● Required action
The entries below contain pictures. Write out only the lines from the line with "Combining Glu53, Lys56" up to and including the line with "## Phe53→Trp + Ile56→Val + Asp97→Leu", exactly, without them.
Segment Start: Extracted material
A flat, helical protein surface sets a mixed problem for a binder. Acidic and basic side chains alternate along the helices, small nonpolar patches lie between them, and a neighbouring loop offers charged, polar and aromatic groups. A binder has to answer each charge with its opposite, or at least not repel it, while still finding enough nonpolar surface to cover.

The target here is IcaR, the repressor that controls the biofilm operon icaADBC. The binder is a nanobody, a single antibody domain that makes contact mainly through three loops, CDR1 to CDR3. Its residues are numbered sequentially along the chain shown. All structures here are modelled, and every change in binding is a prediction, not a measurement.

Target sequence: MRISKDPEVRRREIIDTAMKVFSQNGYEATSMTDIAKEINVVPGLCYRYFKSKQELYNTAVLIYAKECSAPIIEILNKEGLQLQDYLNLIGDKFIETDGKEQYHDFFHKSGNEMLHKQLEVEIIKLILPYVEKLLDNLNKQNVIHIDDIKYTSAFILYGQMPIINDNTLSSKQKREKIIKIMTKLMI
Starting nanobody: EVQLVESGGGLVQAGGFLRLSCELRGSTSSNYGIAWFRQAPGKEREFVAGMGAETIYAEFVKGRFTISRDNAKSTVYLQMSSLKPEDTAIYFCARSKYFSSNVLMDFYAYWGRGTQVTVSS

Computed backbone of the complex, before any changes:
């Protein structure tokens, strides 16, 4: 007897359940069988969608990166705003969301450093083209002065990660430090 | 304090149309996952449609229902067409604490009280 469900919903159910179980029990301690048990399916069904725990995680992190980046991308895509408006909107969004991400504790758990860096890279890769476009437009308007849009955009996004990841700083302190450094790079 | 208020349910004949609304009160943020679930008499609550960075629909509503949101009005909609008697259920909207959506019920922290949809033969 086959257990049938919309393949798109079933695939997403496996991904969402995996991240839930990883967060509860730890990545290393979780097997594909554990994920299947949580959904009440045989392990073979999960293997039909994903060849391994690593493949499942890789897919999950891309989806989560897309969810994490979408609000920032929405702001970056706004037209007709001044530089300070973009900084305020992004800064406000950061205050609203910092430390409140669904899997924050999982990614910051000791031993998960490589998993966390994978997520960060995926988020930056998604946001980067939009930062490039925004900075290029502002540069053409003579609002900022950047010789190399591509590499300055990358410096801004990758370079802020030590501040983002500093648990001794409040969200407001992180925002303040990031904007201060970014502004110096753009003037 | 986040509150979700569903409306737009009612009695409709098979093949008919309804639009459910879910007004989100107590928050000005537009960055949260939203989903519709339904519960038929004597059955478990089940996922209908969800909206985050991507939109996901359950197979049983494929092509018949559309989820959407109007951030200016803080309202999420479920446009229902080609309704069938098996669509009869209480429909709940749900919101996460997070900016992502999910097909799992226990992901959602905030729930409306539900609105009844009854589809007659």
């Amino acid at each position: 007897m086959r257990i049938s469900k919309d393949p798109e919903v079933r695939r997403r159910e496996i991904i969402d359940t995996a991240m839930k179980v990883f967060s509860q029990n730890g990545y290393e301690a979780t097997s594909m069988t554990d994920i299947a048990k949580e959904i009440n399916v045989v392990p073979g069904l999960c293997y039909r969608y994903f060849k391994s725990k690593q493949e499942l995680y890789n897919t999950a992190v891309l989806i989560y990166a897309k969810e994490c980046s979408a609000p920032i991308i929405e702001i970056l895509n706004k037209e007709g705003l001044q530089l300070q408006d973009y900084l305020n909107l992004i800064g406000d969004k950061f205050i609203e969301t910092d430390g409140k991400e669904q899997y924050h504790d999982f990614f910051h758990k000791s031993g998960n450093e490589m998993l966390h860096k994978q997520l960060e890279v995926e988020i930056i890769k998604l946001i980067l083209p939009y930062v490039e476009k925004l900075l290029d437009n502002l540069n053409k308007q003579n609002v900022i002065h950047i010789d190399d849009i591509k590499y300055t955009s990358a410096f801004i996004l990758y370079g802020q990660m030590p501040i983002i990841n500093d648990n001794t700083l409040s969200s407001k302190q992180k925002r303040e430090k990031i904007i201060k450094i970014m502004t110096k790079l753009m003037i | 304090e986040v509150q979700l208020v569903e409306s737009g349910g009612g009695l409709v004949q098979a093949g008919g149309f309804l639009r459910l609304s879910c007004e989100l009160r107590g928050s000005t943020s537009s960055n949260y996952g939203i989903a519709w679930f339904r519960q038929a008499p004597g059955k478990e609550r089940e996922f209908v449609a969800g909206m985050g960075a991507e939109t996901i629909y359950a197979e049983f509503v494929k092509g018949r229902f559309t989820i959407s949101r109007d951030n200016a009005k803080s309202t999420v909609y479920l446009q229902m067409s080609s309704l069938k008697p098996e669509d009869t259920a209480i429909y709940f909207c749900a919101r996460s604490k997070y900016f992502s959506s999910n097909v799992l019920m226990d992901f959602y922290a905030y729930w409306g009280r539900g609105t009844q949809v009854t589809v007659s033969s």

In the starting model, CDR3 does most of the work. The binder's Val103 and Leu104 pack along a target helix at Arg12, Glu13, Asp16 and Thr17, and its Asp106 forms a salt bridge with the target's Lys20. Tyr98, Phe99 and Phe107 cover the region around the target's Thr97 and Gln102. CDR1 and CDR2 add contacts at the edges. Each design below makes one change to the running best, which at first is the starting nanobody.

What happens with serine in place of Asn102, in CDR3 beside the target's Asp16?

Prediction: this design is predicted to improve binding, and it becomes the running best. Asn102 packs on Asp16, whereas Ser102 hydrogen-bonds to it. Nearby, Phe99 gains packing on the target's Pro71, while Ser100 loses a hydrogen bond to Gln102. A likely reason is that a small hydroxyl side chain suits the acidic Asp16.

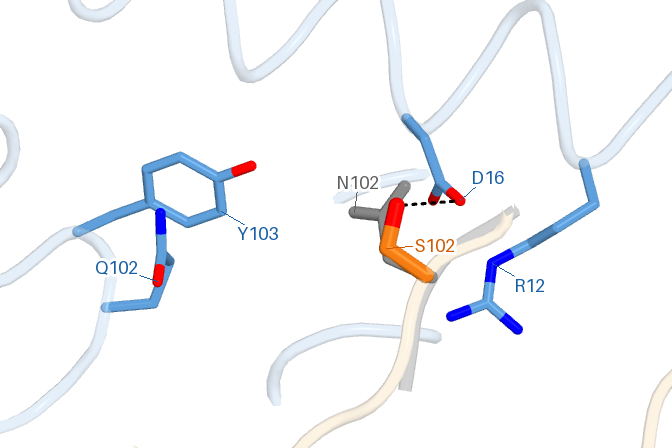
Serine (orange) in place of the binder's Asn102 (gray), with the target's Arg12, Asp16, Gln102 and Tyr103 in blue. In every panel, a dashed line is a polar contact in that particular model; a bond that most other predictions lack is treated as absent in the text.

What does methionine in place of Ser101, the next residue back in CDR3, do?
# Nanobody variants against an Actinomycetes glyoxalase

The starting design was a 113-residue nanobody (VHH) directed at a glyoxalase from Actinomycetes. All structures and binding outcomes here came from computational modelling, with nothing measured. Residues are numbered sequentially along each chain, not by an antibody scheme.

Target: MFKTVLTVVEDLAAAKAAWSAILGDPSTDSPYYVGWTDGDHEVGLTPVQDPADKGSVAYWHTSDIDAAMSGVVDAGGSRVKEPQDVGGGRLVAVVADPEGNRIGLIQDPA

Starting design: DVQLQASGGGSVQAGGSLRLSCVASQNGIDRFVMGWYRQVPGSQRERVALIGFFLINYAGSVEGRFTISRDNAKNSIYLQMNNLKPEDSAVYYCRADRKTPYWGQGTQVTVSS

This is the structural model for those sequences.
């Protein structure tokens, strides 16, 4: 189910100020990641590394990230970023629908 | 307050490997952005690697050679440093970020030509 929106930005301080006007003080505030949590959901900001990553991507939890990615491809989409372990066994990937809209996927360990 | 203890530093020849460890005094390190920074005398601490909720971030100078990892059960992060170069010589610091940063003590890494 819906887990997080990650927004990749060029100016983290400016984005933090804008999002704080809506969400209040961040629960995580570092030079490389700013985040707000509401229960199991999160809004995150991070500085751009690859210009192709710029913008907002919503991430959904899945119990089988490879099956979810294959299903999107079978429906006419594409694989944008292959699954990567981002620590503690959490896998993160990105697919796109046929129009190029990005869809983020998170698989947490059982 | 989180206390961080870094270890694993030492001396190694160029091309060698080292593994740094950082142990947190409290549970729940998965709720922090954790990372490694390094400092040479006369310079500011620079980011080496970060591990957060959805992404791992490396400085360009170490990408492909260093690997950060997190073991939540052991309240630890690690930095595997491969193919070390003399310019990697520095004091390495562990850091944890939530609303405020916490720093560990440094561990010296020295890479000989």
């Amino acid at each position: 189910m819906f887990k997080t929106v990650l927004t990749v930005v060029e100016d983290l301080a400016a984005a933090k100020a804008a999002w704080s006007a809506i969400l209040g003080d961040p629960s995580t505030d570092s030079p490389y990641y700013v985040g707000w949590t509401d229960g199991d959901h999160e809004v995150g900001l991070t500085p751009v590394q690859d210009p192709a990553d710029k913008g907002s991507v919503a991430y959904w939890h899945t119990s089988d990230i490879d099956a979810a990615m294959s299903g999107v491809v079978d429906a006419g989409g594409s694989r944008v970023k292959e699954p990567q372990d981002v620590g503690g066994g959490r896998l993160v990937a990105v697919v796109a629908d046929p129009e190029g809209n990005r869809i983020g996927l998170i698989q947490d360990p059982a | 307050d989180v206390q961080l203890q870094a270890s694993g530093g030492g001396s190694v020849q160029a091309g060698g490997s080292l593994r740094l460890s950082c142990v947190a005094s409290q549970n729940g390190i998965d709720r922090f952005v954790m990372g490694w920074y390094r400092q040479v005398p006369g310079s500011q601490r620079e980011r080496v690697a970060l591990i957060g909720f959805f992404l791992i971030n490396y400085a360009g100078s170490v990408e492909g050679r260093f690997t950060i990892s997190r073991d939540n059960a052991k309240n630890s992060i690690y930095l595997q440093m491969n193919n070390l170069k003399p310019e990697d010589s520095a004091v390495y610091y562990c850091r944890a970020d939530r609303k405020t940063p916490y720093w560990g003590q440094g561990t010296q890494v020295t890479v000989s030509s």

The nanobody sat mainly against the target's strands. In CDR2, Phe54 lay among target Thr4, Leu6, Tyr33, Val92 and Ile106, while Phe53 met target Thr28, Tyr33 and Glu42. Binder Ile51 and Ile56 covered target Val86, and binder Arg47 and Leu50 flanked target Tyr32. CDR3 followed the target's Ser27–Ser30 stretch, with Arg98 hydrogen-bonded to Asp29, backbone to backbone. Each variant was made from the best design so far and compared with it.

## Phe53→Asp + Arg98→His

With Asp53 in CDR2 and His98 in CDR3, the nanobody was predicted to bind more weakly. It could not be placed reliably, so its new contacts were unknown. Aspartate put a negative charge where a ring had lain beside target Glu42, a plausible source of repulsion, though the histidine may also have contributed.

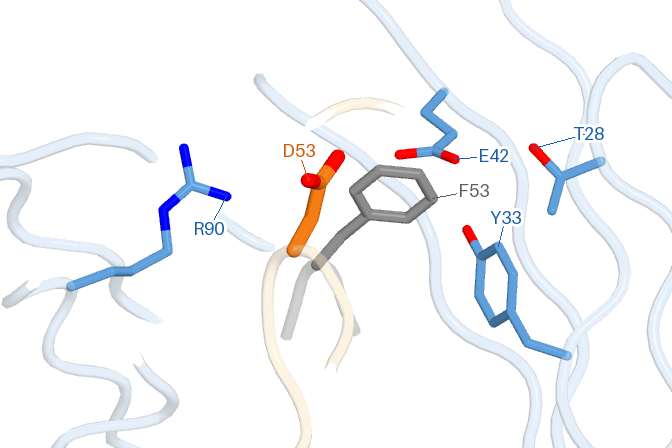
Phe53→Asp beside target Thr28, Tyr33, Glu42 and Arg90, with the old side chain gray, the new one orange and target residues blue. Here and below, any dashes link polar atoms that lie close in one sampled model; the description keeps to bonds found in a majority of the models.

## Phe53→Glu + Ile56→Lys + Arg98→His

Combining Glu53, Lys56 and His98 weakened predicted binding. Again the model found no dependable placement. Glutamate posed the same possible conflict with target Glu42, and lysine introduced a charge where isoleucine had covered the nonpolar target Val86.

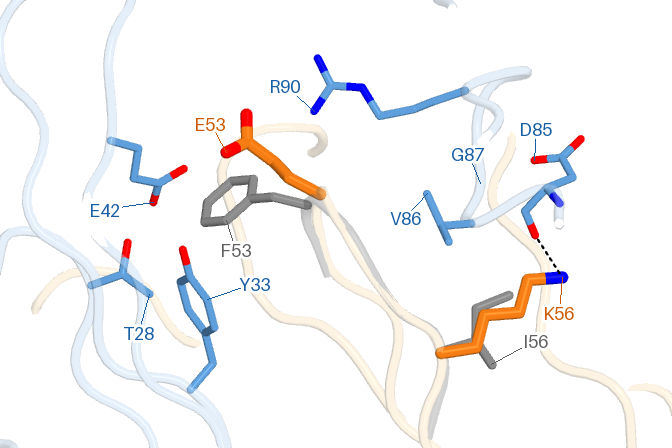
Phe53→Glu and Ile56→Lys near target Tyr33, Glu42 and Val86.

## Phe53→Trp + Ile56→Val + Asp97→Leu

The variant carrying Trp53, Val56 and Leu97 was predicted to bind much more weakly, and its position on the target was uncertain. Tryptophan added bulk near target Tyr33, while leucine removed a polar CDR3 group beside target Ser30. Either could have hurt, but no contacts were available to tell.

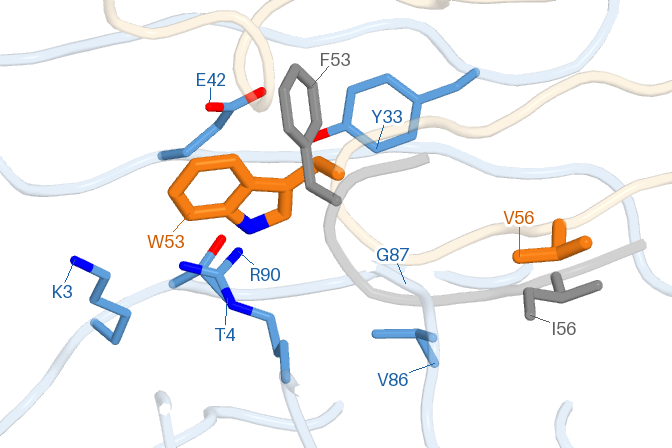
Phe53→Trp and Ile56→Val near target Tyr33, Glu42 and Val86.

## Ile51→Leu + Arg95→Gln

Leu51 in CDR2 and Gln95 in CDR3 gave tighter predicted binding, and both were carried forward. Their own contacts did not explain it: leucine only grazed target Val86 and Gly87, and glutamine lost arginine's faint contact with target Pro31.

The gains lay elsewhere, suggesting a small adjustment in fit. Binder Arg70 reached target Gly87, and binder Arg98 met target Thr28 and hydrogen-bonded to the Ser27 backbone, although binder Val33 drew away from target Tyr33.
Segment End: Extracted material
● Response to this exercise
Combining Glu53, Lys56 and His98 weakened predicted binding. Again the model found no dependable placement. Glutamate posed the same possible conflict with target Glu42, and lysine introduced a charge where isoleucine had covered the nonpolar target Val86.

Phe53→Glu and Ile56→Lys near target Tyr33, Glu42 and Val86.

## Phe53→Trp + Ile56→Val + Asp97→Leu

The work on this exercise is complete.